Mas qual será a vantagem de privatizar empresas que prestam serviços públicos essenciais em regime de monopólio e que, por alguma razão, os privados não querem ou não conseguem assegurar por sua conta e risco a 100%? Que vantagens se retiram, a médio e longo prazo, da privatização de empresas que prestam serviços públicos em áreas onde não existe nem existirá concorrência e onde o apoio do Estado continua a ser necessário?

Será este o caso do serviço universal de correios que, após 500 anos nas mãos do Estado, foi entregue a privados em 2014. Os CTT privados mantêm a concessão do serviço postal universal e não recebem uma compensação financeira do Estado por desempenharem essa missão, segundo disse recentemente o CEO Francisco de Lacerda. Mas a qualidade do serviço está a ser posta em causa pelos partidos políticos, pelos sindicatos e pela própria Anacom, que detetou uma falha num dos 11 indicadores de qualidade que o serviço postal universal deve cumprir. Independentemente de quem tem razão, face ao que tem sido noticiado, dificilmente alguém poderá afirmar que a qualidade é hoje superior à dos tempos em que os correios eram públicos.

Argumentar, como fazem alguns, que o Estado fez um bom negócio ao desfazer-se dos CTT numa altura em que as pessoas enviavam mais cartas do que atualmente, é ter uma visão desligada do que é a realidade do país e sem ter em conta os problemas que Portugal enfrentará nas próximas décadas.
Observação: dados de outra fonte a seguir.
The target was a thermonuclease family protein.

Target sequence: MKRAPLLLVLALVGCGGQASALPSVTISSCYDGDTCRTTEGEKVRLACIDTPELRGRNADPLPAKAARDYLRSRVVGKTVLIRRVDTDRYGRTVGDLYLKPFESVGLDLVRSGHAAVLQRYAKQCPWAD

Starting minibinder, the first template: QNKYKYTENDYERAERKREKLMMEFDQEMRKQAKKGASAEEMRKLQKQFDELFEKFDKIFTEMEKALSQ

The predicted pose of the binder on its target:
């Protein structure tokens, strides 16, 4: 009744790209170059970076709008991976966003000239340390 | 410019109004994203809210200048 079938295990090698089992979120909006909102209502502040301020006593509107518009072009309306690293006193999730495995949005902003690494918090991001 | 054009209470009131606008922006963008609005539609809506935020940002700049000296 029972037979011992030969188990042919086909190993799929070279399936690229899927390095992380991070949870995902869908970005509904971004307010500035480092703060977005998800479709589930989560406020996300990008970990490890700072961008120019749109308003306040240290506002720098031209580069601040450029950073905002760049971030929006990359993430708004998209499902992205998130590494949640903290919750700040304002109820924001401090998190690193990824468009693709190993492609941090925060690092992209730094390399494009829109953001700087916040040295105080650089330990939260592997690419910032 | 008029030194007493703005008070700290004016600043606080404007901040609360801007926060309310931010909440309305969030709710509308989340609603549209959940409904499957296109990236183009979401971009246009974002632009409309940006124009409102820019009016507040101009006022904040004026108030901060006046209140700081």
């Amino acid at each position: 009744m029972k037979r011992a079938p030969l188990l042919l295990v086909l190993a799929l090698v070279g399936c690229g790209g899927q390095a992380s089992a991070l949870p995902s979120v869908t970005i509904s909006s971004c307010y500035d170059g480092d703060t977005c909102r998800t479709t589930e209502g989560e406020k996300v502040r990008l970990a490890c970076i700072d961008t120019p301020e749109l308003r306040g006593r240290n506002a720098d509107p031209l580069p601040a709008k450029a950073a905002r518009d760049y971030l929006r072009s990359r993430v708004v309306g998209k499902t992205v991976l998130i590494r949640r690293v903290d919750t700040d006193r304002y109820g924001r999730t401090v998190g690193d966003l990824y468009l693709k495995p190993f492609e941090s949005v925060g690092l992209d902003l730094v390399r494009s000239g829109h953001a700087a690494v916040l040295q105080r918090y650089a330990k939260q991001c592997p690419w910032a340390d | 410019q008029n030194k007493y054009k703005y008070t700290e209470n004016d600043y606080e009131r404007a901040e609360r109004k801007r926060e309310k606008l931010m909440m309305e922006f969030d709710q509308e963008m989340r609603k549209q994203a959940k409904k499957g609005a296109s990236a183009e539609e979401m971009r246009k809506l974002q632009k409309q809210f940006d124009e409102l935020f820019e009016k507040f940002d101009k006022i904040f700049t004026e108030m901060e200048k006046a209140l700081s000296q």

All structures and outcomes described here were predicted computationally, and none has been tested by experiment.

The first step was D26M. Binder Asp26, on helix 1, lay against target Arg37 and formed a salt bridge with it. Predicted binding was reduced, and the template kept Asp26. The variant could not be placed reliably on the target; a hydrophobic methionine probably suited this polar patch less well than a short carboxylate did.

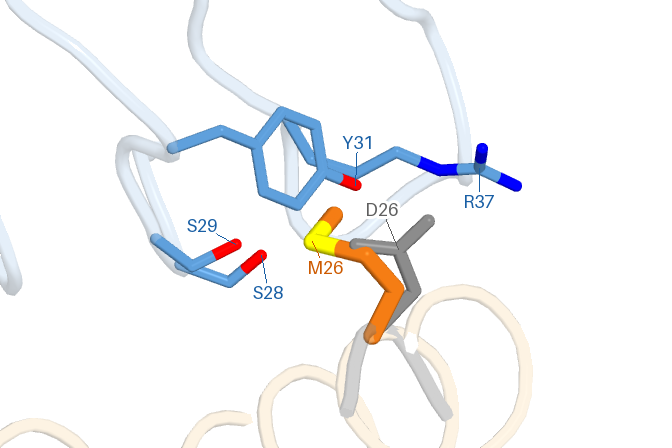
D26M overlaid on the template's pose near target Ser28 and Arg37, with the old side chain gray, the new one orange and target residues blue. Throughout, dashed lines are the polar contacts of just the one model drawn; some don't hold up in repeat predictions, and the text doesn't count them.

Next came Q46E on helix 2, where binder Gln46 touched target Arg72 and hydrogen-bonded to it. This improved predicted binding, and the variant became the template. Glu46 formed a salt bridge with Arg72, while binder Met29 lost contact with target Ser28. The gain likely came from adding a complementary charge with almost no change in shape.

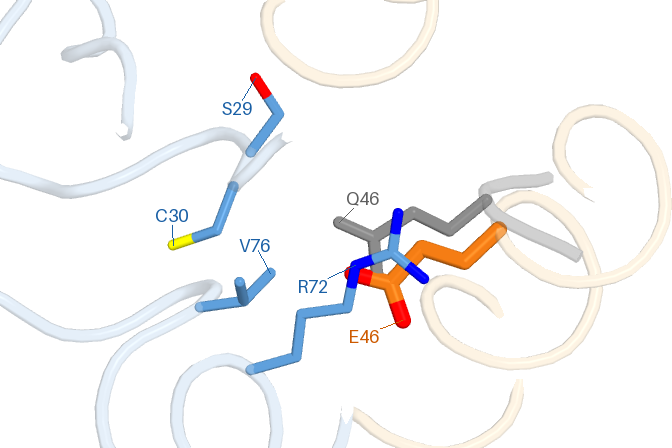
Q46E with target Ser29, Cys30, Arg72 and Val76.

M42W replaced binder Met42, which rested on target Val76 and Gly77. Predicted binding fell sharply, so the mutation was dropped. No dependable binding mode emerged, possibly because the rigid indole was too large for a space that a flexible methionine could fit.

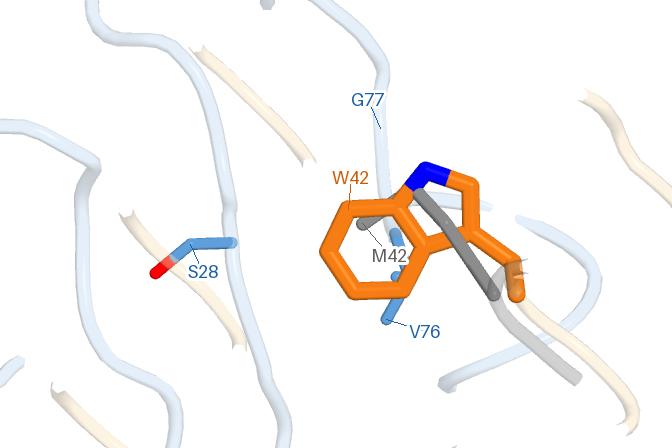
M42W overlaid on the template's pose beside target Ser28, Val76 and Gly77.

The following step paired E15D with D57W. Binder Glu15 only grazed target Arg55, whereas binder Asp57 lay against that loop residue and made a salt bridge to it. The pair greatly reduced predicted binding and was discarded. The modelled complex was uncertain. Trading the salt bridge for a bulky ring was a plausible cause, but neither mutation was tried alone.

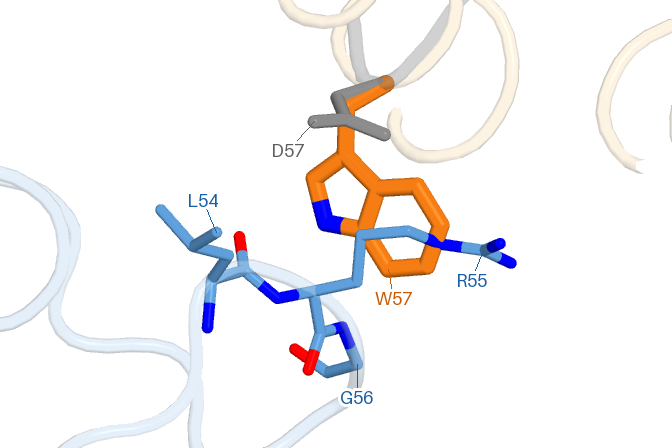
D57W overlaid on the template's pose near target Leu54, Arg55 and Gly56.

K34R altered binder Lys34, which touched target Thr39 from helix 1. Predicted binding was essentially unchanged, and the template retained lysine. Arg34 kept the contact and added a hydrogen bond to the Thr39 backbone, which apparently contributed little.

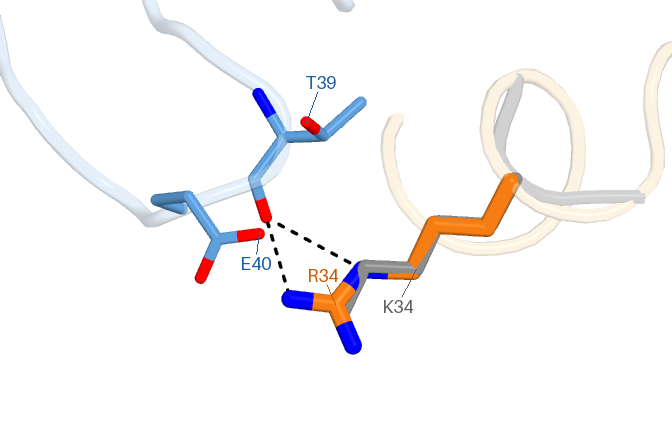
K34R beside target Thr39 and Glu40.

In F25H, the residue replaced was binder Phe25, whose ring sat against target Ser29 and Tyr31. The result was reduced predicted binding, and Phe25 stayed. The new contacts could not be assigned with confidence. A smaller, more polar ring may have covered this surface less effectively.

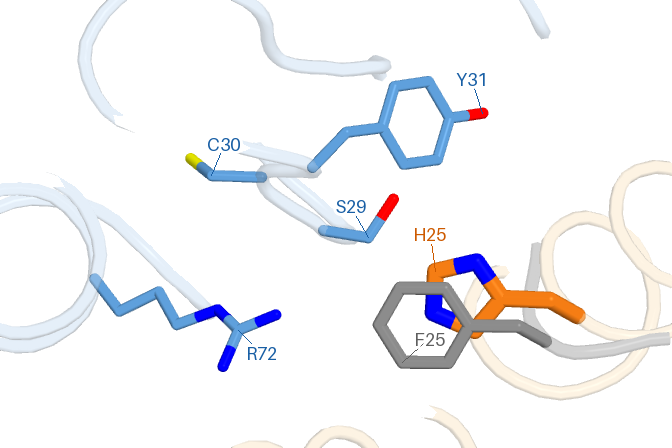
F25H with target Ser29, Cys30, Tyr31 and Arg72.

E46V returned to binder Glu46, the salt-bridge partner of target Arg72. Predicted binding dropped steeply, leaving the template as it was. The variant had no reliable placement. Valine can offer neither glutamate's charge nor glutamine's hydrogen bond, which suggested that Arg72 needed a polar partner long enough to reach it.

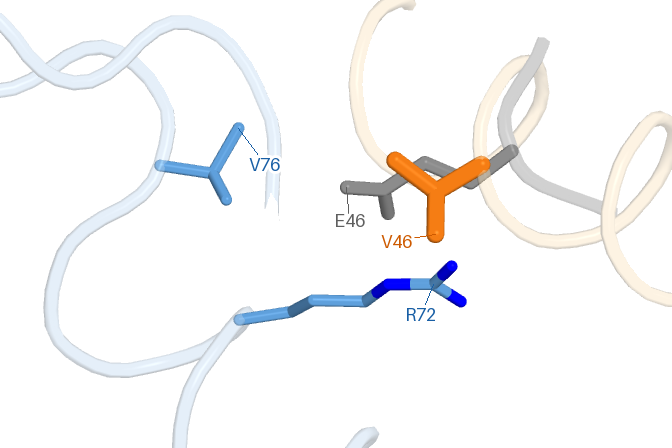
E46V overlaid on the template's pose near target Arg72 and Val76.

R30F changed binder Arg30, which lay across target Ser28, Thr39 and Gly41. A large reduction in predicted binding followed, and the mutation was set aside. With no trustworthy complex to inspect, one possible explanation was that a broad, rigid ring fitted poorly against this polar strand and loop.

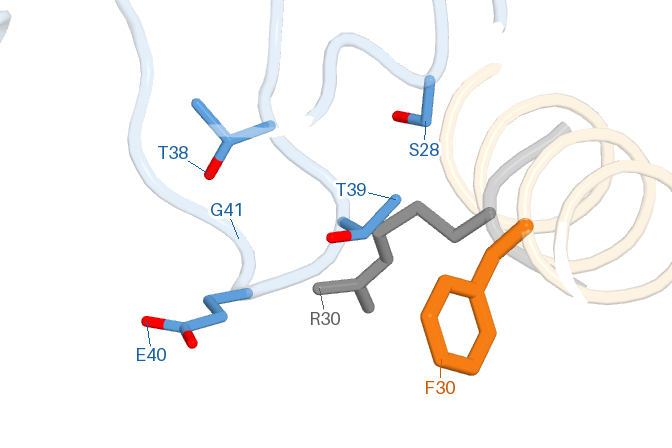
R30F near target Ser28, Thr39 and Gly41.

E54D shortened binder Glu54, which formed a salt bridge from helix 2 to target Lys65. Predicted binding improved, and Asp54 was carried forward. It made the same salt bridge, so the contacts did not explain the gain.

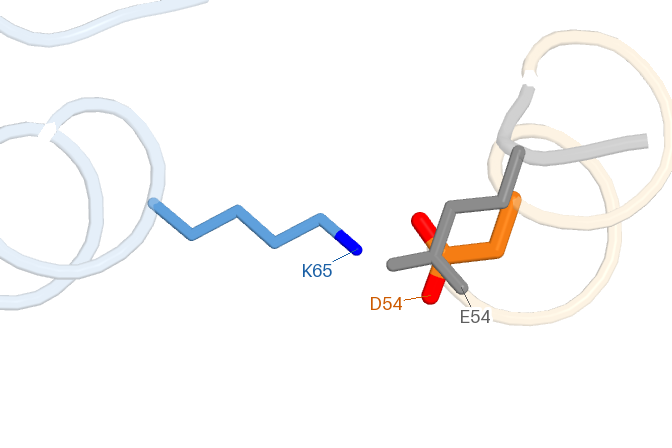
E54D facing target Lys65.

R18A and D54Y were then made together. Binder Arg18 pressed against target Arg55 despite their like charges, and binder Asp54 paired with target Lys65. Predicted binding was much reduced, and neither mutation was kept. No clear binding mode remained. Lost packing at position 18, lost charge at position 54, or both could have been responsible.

Pois quando os CTT encerram um balcão numa qualquer vila do interior, estão a cravar mais um prego no caixão dos “Portugais esquecidos” de que falava há dias o Presidente da República. Está na hora de os políticos serem coerentes e de encontrarem uma solução que permita assegurar a qualidade do serviço postal universal, sem deixar de honrar os compromissos assumidos com os acionistas dos CTT.